Bacteriological characteristics and the antibiotic therapy in descending necrotizing mediastinitis caused by esophageal perforation on emergency at Viet Duc University Hospital

  • Hung Pham Vu Viet Duc University Hospital
  • Chinh Nguyen Duc Viet Duc University Hospital
  • Anh Tran Tuan Viet Duc University Hospital
  • Ky Nguyen Minh Viet Duc University Hospital
  • Hieu Dao Van Viet Duc University Hospital
  • Phat Tran Tien Anh Viet Duc University Hospital
  • Huong Pham Thi Thu 108 Military Central Hospital

Main Article Content

Keywords

Perforation of the esophagus, mediastinal abscess, descending necrotizing mediastinitis

Abstract

Objective: Aim of this paper is to analyze the isolated bacteriological characteristic and antibiotic therapy. Subject and method: A prospective and retrospective study of cases diagnosed descending necrotizing mediastinitis (DNM) due to perforation of the esophagus had been treated at Viet Duc Hospital from 1/2016 to 3/2019 including the deaths and discharged to die. The diagnosis of DNM was based on Estrera (1983) criterias.

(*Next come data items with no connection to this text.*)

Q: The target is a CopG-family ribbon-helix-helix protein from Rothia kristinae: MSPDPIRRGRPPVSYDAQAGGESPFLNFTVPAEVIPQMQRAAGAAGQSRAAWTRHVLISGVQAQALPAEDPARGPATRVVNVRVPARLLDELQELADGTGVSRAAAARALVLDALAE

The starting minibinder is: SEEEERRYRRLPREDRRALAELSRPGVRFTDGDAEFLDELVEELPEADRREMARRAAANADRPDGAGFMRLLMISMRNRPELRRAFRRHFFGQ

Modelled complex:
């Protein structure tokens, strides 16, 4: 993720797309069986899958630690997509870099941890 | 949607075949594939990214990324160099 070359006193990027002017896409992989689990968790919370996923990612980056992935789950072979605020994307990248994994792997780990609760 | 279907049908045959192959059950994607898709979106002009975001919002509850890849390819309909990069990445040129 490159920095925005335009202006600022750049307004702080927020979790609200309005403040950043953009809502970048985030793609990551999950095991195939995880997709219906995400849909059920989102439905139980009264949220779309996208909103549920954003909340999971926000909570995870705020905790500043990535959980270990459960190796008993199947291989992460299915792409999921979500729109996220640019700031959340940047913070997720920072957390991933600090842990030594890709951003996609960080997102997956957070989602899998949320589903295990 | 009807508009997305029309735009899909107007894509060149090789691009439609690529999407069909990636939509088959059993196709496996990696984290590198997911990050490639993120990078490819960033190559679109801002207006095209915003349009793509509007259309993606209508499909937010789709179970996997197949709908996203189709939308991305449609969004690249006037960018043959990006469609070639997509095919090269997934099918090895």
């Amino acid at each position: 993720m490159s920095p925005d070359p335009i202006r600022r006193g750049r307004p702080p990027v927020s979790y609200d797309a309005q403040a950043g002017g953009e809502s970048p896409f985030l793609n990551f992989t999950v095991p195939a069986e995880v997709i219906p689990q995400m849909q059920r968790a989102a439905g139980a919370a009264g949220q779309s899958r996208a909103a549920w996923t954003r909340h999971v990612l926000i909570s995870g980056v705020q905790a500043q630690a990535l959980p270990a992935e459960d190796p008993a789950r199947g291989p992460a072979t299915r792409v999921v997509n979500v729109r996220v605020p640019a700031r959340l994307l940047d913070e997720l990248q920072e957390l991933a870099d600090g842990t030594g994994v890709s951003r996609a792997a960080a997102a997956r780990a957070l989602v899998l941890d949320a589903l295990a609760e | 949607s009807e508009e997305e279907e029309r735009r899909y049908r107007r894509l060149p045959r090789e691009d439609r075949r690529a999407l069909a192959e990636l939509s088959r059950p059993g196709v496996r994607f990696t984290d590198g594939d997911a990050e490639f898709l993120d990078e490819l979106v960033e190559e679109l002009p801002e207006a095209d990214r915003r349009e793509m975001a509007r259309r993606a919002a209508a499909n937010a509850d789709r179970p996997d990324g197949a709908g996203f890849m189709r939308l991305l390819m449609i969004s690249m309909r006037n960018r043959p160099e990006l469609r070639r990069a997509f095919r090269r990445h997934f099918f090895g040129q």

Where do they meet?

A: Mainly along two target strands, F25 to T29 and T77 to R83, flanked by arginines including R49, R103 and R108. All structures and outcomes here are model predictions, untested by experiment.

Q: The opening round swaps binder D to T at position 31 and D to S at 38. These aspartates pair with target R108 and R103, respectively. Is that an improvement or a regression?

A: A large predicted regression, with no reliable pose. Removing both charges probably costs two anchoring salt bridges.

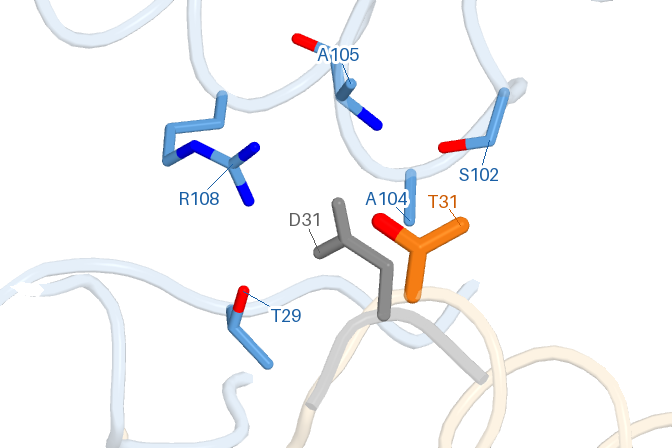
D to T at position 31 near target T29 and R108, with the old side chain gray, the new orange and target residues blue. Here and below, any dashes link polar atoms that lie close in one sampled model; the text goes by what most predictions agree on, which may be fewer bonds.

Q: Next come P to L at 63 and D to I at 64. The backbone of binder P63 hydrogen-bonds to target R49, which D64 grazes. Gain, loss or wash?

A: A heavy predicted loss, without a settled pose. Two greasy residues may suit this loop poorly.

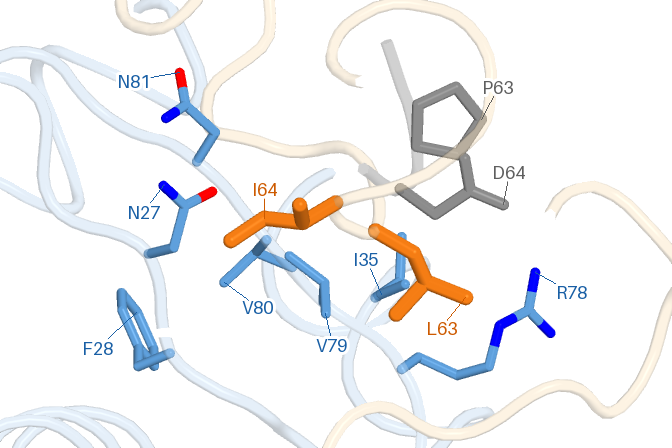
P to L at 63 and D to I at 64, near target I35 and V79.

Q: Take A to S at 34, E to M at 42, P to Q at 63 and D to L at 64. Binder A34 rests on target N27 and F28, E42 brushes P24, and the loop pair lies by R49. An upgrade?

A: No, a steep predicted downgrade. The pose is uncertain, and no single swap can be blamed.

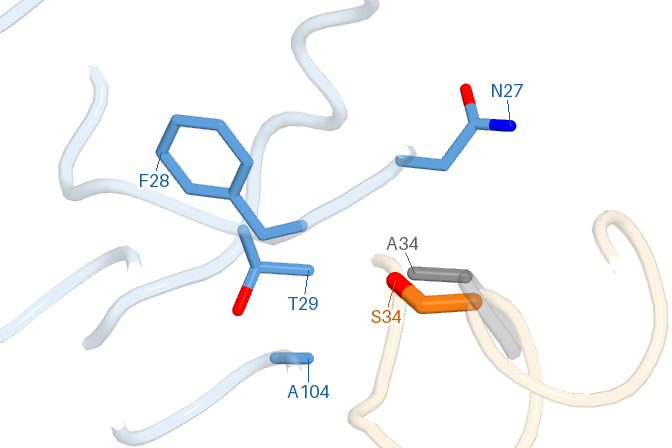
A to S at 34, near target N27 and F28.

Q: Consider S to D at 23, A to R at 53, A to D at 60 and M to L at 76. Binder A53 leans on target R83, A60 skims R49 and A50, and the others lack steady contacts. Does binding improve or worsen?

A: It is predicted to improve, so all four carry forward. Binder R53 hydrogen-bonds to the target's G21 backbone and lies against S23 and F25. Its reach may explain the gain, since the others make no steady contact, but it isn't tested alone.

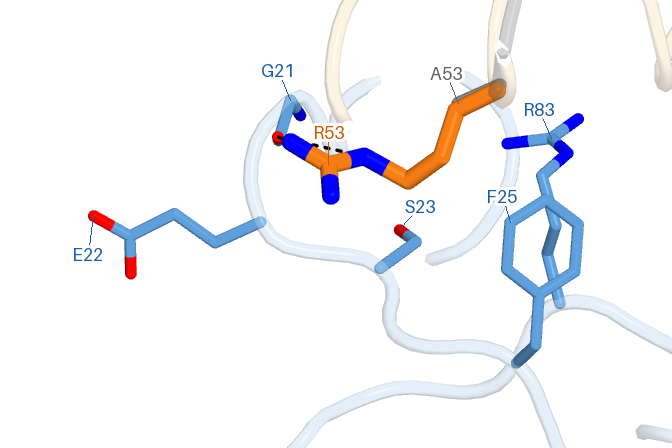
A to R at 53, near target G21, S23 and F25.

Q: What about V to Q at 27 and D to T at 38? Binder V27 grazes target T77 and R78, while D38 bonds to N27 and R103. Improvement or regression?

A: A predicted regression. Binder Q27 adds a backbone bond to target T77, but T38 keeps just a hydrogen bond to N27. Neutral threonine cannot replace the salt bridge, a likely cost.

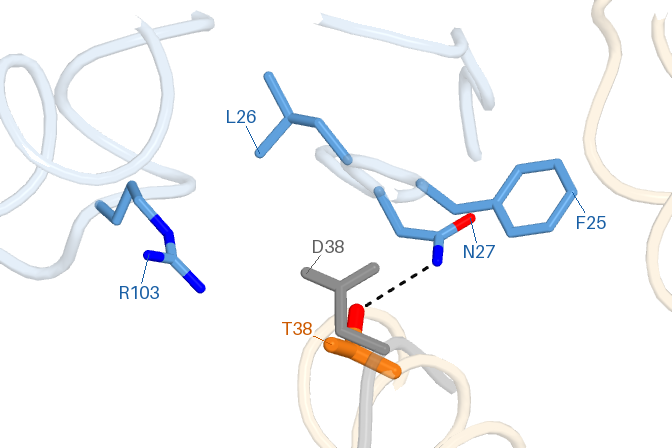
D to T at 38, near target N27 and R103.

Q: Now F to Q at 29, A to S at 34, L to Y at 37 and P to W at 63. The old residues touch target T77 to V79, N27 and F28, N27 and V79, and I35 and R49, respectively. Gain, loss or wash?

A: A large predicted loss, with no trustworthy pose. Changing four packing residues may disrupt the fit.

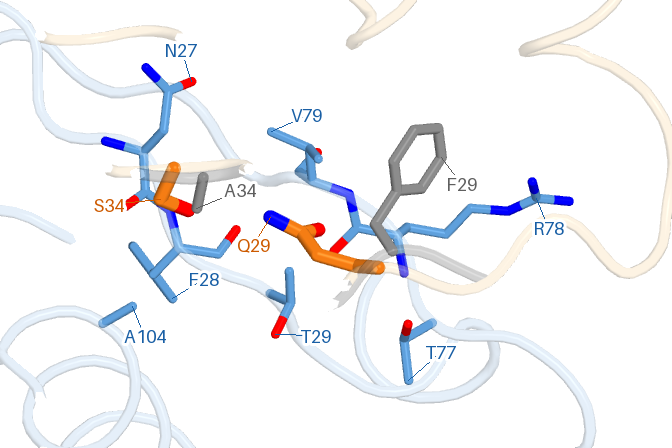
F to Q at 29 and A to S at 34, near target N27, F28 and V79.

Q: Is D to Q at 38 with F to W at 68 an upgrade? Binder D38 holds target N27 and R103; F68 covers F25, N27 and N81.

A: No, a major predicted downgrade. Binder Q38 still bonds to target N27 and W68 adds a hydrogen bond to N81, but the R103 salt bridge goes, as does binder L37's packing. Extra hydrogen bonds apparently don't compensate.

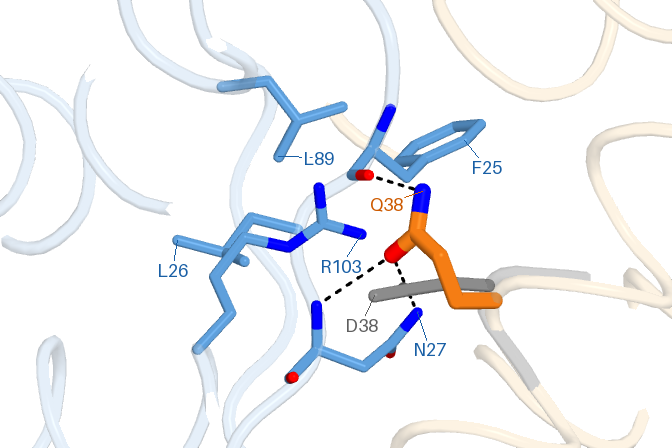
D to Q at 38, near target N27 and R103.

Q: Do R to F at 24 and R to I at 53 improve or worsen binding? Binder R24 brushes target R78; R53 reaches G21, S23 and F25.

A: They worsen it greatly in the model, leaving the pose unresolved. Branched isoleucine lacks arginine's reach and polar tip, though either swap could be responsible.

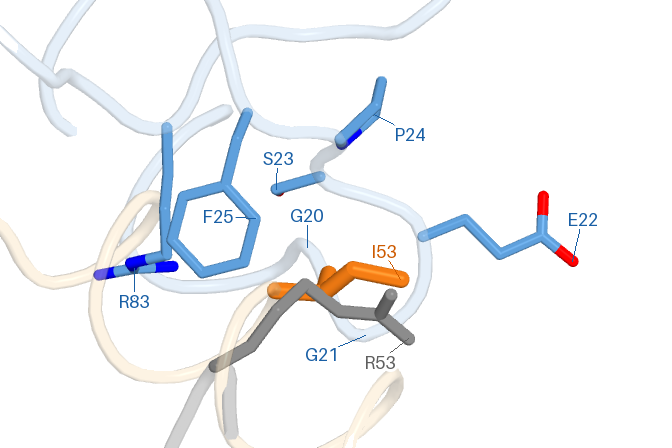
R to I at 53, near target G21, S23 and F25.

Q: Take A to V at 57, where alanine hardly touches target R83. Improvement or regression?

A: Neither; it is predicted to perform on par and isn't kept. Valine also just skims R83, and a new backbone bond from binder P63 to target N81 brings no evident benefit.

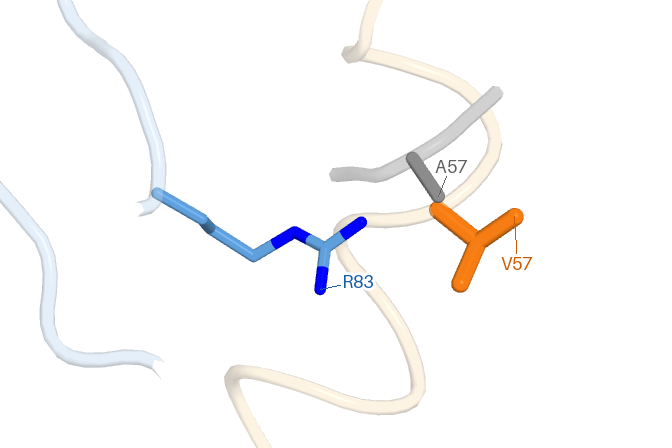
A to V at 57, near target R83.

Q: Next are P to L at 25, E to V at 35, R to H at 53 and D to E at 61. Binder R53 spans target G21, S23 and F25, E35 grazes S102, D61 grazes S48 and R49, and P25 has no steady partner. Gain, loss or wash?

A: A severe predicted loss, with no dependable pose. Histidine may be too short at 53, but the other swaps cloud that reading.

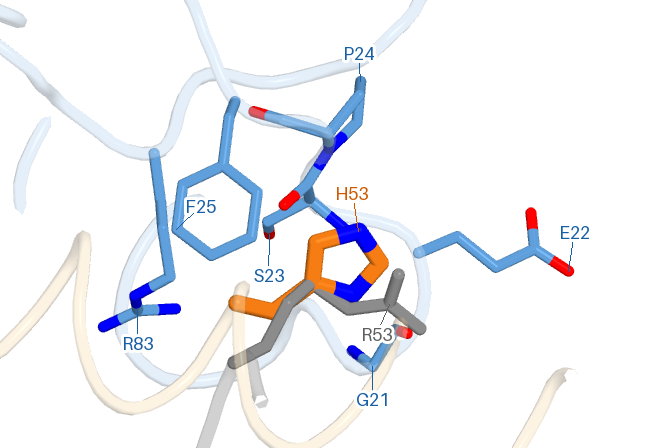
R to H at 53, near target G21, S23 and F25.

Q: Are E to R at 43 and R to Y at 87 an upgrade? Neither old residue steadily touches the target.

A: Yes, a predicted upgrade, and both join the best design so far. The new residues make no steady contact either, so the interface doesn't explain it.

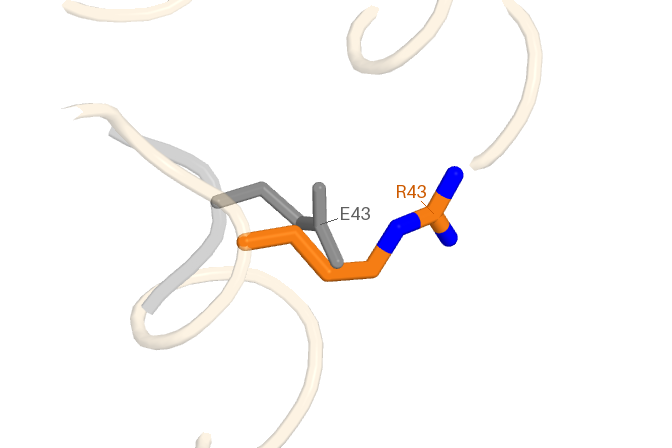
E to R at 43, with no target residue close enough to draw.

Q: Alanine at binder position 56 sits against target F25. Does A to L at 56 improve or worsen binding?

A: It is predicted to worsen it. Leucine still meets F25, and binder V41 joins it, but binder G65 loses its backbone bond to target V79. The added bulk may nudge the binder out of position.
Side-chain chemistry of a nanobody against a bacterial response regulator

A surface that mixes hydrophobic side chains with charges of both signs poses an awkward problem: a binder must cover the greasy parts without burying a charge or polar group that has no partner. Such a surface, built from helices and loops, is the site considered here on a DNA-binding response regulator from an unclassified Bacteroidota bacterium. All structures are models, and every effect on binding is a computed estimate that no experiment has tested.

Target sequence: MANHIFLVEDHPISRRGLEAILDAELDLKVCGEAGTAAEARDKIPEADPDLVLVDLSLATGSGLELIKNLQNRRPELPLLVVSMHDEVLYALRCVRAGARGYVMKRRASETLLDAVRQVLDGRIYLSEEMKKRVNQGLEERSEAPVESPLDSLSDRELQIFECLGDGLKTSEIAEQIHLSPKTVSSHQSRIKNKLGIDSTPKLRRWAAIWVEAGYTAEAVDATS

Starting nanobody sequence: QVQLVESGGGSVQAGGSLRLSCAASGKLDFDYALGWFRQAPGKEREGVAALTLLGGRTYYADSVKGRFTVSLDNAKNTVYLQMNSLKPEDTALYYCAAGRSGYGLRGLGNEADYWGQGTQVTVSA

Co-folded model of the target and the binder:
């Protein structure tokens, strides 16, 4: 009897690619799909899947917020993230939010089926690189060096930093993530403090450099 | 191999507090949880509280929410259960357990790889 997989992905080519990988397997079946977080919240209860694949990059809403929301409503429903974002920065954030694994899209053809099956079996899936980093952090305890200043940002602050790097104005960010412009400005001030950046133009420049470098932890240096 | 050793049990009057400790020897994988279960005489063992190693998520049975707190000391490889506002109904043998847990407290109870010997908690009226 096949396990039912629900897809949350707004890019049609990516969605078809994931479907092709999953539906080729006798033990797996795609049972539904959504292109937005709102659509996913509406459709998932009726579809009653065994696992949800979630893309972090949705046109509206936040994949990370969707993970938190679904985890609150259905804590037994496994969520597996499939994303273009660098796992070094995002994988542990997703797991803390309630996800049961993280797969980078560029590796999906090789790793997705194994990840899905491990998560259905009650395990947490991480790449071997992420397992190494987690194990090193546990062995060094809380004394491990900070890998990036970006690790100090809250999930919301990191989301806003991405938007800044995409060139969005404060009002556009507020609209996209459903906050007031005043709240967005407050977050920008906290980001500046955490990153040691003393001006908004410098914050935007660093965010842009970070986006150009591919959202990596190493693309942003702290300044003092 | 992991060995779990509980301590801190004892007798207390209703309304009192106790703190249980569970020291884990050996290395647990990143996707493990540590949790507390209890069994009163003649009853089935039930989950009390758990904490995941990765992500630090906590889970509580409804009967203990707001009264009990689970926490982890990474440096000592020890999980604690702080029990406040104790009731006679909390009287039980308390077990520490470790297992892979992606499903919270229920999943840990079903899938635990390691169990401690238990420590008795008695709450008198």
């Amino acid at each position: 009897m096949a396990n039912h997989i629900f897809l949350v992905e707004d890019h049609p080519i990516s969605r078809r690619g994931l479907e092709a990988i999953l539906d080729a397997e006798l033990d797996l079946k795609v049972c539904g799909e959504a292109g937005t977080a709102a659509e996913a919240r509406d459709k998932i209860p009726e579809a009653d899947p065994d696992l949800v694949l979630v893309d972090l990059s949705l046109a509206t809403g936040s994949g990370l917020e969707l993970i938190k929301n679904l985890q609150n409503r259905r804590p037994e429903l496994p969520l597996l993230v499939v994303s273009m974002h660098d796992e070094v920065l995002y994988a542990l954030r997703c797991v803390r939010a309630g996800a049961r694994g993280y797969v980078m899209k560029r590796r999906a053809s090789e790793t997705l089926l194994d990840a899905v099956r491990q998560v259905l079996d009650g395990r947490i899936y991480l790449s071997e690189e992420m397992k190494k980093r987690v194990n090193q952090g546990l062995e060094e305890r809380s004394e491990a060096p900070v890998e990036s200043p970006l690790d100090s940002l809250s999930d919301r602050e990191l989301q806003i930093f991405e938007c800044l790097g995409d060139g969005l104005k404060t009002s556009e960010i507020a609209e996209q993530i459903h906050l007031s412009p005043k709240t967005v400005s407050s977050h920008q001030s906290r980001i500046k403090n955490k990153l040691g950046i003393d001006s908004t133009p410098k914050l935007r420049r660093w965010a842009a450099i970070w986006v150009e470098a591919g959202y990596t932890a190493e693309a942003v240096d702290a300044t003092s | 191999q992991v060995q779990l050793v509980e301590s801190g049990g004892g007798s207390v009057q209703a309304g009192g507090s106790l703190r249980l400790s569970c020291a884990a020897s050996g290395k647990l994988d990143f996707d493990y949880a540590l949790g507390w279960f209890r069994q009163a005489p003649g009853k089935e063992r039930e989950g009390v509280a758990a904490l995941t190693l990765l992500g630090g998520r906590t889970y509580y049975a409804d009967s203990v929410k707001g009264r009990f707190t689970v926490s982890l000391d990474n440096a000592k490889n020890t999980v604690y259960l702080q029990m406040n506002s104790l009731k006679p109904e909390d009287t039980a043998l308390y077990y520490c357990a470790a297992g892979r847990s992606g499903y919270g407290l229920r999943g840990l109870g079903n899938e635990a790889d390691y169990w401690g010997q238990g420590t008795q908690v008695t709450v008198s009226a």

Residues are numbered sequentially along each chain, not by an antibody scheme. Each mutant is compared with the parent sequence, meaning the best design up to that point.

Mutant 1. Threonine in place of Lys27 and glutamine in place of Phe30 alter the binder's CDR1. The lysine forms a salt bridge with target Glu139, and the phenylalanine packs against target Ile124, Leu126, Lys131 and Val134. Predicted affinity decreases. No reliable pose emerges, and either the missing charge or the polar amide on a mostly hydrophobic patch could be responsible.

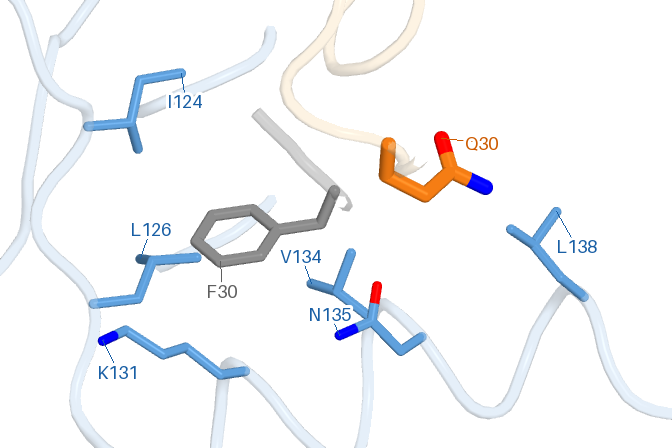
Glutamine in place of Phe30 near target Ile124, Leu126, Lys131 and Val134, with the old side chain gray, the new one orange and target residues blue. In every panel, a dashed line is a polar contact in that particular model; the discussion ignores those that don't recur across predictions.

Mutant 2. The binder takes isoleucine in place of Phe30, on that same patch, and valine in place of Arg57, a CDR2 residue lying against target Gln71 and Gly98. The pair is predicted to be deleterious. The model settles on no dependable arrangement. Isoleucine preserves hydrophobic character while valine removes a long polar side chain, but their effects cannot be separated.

Result: A total of 40 cases, the ratio of male: female was 4.7:1, Age from 36 and 60 years old accounted for 60%. Esophageal perforation caused injury 70%, pathologies 30%; Bone caused 88.5% on injured cases. Perforation was located in 1/3 upper part 57.5%, 1/3 middle part 22.5% and 1/3 lower part 20%. Type I was 55%, and type IIb accounted for 45%, however, no type IIa was observed. Bacteriology isolation: 24/40 (60%) isolated were bacteria and fungi, 100% combines both anaerobic and aerobic, in which Gram (+) aerobic predominantly 75.9%, commonly were Streptococcus species in 37.5%, Enterococcus faecalis in 20.8%, Acinetobacter Baumanii 20.8%. Gram (-) aerobic accounted for 17.2%, commonly are Klebsiella pneumonie 12.5%, Pseudomonas aeruginosa 12%, Gram (+) anaerobic: Peptostreptococcus accounted for 8.3%, fungi was isolated in 6/24: 25%. Antibiotics: Cephalosporin (3rd generation) and carbapenem match antibiotic results, 100% combination with metronidazole. Outcomes: Postoperative complications were 7 cases (17.5%). Mortality was 3 cases due to bleeding and multiple organ failure, accounted for 7.5%. Conclusion: Research shows that aerobic and anaerobic combined bacteria account for 100%, aerobic Gram (+) predominance of which Streptococcus species, Gram (-) are common Klebsiella pneumoniae and Pseudomonas aeruginosa; anaerobic Gram (+) single Peptostreptococcus. Antibiotic used by experience are broad spectrum and strong such as cephalosporin (3nd generation) and carbapenem, which is suitable with results of antibiogram, and combined metronidazole.